Fusion energy production, be it hot, or even cold, reminds me of that sketch. If, or perhaps more optimistically, when, it arrives I think it will be too late. We desperately need a new supply of cheap, i.e. easy to extract, oil, not just electricity, and we need it yesterday. It is nice to know that milestones are being passed, albeit oh so slowly.
I just hope that when the technology arrives as a working process, exuding all shiny newness and capable of producing copious amounts of cheap energy, the scientists will not be heard repeating the "Oh ******!" expression.
Mariusz Gyan
People
There have been hundreds of experiments where fusion has been achieved in low temperatures (and small devices).
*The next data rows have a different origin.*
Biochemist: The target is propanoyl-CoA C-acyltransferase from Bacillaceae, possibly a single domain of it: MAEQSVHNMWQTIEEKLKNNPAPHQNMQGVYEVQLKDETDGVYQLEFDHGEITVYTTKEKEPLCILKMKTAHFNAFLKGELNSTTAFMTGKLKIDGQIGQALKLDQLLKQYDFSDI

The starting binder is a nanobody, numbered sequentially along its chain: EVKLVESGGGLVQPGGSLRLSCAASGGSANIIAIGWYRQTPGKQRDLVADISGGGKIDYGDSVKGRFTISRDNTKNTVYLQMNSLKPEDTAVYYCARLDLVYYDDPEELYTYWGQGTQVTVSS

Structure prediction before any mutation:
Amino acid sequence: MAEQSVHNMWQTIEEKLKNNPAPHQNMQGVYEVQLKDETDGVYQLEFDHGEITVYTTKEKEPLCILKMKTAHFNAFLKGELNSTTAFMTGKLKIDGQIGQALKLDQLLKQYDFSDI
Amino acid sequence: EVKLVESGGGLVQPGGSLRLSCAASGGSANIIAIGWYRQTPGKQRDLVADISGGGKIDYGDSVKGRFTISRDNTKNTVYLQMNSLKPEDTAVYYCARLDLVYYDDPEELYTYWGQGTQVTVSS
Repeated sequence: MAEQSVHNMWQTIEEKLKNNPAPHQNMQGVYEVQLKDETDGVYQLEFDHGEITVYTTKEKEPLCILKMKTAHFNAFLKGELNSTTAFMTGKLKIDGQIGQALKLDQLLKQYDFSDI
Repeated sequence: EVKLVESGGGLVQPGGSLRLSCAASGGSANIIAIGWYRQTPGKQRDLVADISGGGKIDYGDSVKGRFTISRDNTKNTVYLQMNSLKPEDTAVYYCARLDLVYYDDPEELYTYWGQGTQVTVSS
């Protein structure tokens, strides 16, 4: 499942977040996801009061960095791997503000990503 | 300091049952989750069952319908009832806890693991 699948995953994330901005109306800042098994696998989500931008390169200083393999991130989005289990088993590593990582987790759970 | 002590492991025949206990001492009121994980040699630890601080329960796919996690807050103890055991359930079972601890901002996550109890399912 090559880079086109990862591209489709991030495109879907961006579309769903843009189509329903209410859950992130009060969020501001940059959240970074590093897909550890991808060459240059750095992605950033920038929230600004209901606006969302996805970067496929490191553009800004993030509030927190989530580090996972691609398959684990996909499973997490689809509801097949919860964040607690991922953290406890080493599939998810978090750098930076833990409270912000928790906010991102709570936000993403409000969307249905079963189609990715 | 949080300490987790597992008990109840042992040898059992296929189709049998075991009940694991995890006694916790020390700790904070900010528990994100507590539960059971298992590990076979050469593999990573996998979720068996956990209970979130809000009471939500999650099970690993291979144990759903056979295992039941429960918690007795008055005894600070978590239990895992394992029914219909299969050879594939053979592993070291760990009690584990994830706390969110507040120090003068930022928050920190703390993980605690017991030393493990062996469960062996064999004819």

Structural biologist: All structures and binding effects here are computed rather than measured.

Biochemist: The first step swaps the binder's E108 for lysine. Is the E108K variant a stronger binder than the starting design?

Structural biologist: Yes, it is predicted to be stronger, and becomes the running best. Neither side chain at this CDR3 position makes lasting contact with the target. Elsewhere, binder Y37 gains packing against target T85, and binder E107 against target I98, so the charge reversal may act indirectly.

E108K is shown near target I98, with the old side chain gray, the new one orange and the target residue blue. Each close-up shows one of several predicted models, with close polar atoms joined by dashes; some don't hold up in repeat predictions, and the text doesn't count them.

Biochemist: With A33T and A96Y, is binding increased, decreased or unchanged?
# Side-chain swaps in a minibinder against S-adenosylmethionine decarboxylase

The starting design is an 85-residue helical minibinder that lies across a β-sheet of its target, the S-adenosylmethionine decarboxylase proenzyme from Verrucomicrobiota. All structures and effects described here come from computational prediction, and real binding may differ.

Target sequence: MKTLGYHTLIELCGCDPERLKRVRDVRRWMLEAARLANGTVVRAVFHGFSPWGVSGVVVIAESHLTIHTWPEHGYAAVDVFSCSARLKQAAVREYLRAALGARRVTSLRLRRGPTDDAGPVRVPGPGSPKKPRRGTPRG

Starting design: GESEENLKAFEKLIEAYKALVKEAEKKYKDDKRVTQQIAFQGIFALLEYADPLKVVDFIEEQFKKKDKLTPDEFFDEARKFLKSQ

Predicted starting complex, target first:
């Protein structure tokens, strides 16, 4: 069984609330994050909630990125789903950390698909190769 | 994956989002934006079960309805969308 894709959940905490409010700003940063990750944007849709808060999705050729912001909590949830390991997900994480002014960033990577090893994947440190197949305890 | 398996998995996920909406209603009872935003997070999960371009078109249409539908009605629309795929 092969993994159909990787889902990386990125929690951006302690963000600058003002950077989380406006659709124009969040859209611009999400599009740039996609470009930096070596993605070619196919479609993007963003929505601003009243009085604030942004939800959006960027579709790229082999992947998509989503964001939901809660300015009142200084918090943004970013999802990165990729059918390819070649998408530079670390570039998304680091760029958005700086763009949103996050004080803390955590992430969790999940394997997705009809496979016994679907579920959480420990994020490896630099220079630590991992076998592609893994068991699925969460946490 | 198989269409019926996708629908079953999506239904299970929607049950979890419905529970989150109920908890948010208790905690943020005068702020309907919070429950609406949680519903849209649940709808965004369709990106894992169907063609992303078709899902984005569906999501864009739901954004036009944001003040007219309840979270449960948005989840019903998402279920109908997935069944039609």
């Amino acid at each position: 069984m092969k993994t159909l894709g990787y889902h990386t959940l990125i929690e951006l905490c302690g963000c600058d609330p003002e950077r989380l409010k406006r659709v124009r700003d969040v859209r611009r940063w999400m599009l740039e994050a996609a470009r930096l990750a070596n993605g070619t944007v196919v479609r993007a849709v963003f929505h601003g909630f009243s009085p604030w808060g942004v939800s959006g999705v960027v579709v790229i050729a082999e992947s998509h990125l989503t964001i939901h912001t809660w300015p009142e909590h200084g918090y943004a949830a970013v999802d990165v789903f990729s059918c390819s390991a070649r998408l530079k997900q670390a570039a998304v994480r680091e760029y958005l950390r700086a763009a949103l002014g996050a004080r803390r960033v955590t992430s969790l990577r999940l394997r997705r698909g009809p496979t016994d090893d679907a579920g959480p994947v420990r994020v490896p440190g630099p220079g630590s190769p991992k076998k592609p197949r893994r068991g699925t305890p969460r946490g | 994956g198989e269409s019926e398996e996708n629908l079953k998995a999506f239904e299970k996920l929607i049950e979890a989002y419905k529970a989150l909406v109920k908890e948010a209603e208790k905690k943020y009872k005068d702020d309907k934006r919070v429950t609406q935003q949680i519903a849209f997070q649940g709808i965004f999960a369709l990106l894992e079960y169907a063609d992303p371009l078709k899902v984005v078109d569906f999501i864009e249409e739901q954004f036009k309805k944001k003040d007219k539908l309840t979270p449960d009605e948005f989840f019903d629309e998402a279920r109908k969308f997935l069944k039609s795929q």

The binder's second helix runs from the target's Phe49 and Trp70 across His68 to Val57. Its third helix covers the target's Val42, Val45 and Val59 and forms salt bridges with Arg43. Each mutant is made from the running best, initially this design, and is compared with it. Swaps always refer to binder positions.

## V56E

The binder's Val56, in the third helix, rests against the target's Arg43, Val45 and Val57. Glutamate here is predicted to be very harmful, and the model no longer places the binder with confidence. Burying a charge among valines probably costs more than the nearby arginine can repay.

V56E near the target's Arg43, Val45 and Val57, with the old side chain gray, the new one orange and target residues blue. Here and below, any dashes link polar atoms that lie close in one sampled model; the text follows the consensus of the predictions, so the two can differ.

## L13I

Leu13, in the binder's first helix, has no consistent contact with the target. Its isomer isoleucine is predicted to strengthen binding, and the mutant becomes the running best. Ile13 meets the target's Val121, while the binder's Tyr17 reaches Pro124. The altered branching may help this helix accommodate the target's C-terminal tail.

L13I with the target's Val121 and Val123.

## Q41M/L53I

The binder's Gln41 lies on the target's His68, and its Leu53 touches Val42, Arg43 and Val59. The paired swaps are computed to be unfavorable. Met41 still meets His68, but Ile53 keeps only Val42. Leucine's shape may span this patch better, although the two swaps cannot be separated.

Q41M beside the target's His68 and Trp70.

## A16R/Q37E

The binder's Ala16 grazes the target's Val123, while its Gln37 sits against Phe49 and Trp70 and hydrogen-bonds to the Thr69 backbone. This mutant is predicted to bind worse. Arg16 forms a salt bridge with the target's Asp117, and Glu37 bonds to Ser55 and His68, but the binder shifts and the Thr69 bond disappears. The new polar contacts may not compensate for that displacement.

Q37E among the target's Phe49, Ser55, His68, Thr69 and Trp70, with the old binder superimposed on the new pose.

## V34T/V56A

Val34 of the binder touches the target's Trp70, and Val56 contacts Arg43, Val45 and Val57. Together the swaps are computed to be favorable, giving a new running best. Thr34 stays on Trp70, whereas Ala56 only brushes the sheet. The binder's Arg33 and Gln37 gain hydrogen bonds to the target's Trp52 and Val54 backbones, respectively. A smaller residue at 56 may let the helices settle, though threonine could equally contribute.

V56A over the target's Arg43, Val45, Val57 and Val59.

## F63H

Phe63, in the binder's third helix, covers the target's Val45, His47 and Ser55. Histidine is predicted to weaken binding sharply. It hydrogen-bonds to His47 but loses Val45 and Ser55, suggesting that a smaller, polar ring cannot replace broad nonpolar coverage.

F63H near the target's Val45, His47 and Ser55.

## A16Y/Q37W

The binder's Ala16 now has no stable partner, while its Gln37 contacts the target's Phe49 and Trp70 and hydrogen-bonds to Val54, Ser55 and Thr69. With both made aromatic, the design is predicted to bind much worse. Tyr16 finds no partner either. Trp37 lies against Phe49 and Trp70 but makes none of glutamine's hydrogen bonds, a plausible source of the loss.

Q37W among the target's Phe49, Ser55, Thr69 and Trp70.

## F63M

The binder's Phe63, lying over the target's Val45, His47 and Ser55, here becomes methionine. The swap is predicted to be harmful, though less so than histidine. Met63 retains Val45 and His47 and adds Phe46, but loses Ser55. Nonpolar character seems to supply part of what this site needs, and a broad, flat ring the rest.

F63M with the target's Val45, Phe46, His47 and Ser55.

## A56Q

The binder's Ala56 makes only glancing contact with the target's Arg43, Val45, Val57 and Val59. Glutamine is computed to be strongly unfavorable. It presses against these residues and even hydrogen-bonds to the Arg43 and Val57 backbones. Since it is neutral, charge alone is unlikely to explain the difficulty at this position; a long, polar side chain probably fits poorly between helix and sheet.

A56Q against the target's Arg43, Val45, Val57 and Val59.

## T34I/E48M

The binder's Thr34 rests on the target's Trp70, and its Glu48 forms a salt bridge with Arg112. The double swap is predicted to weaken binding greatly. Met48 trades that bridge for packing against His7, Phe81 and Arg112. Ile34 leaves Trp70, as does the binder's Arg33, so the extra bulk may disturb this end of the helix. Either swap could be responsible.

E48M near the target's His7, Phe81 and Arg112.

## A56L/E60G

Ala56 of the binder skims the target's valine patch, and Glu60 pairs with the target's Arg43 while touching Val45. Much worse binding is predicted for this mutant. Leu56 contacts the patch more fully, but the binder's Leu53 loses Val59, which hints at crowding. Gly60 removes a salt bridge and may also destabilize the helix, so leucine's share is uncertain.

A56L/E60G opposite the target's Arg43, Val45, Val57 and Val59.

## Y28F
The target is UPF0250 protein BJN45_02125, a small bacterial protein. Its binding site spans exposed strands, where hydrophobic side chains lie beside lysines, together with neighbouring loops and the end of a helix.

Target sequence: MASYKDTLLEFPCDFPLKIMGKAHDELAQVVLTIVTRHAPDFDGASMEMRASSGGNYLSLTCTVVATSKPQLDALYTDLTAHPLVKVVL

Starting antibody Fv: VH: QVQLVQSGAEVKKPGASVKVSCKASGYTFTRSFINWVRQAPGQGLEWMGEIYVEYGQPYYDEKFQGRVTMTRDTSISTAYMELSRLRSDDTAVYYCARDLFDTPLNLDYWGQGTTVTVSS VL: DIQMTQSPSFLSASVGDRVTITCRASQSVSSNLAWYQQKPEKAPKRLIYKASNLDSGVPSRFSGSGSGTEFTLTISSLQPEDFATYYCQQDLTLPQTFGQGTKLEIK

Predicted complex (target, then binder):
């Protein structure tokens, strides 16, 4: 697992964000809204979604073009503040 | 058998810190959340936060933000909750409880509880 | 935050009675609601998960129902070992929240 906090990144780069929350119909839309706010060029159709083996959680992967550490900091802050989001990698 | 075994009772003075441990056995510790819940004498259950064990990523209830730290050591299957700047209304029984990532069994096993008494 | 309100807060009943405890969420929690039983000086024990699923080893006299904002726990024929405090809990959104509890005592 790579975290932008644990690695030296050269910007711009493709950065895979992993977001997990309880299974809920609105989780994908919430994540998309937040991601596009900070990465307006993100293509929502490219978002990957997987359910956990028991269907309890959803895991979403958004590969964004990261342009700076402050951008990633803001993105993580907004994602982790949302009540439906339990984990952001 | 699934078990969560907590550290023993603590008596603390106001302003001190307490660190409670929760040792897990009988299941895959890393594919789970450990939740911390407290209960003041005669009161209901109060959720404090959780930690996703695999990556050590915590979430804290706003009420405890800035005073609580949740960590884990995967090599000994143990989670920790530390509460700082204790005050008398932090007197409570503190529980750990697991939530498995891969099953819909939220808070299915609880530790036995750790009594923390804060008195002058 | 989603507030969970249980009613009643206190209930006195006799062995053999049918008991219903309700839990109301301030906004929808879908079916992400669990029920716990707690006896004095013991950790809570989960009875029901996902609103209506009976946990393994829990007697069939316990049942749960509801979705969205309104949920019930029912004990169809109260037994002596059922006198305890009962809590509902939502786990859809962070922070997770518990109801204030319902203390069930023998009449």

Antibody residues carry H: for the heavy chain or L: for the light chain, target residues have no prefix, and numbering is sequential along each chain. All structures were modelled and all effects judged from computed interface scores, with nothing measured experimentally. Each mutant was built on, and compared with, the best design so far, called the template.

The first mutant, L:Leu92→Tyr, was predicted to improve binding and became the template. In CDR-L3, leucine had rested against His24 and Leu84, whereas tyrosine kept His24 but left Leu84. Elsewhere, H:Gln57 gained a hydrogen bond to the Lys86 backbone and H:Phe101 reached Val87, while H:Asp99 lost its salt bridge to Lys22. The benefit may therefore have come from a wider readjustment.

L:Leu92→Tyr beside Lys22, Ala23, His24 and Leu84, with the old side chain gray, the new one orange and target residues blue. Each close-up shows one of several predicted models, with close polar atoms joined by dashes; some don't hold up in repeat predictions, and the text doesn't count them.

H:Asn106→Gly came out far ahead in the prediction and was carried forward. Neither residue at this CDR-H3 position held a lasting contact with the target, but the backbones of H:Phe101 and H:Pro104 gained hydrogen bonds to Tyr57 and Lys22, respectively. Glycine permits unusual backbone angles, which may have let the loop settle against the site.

And energy gain is about 300%. Some technologies are going to production lines.
ErinTarn
Sadly even if ignition is achieved and becomes practical, the average person will never see the benefit because it would mean the literal end to rationing energy by way of monetary payment. In other words, as long as there is a profit to be made, true advancedment will be stymied. The same can be applied to cancer cures, teleportation, advanced space travel, etc. Greed overcomes all.
Mzungu_Mkubwa
"as part of the US program to produce new warheads and to ensure that the existing stockpiles remain safe and reliable."
Sorry, had to LOL at the irony of this statement when I read it. Warheads safe? And reliable? Aren't those two goals in direct conflict with one another? ☺
Neil Farbstein
It took a facility bigger than a football field to confine alpha particles to a fusion pellet long enough to get past breakeven. Inertial confinement fusion is going to look like big dinosaur when commenting technology l;tike low energy nuclear fusion reaction reactors come on the scene. Vulvox has an aneurtronic fusion reactor on the drawing board that will cost hundreds of times less than laser ICF reactors or the biggest dinosaur of them all- the ITER tokamak type reactors. We also have a performance materials program for developing materials that can be used in clean aneutronic LENR reactors. http://vulvox.tripod.com/id10.html
piperTom
From above: "[A star's] huge mass squashes the atoms together to form helium, releasing huge amounts of energy as the strong nuclear force that keeps them apart is overcome." No; and again, no. The stars mass provides a high density, where the high temperature will, occasionally, provoke a collision so direct and violent as to overcome the electric force ... or close enough for the strong nuclear force to come into play. The strong nuclear force is *used* not "overcome".
And PLEASE don't use the adverb "literally" to describe "harnessing". There are no horses in evidence.
moreover
A welcome step forward. But there remains the frustration that commercialization always seems 25 in the future…
By contrast, a US conversion to renewable energy would cost an estimated $26b/yr versus $120b/yr for the hidden costs of fossil fuels in the US PLUS $271 billion/yr. projected damage by climate change impacts (Ackerman & Stanton, Tufts U, 2008); (US Acad. of Sciences, 2010). NREL's Chuck Kutscher makes that case at the 1 hour mark in a Jan 26 2014 talk: Climate Change: The Latest Findings and What We Must Do. http://prairiefirenewspaper.com/2014-winter-lecture-series-january-26
Nelson Hyde Chick
Our discovery of an inexhaustible, cheap, nonpolluting energy source will save humanity from itself but not all other life on this planet from humanity.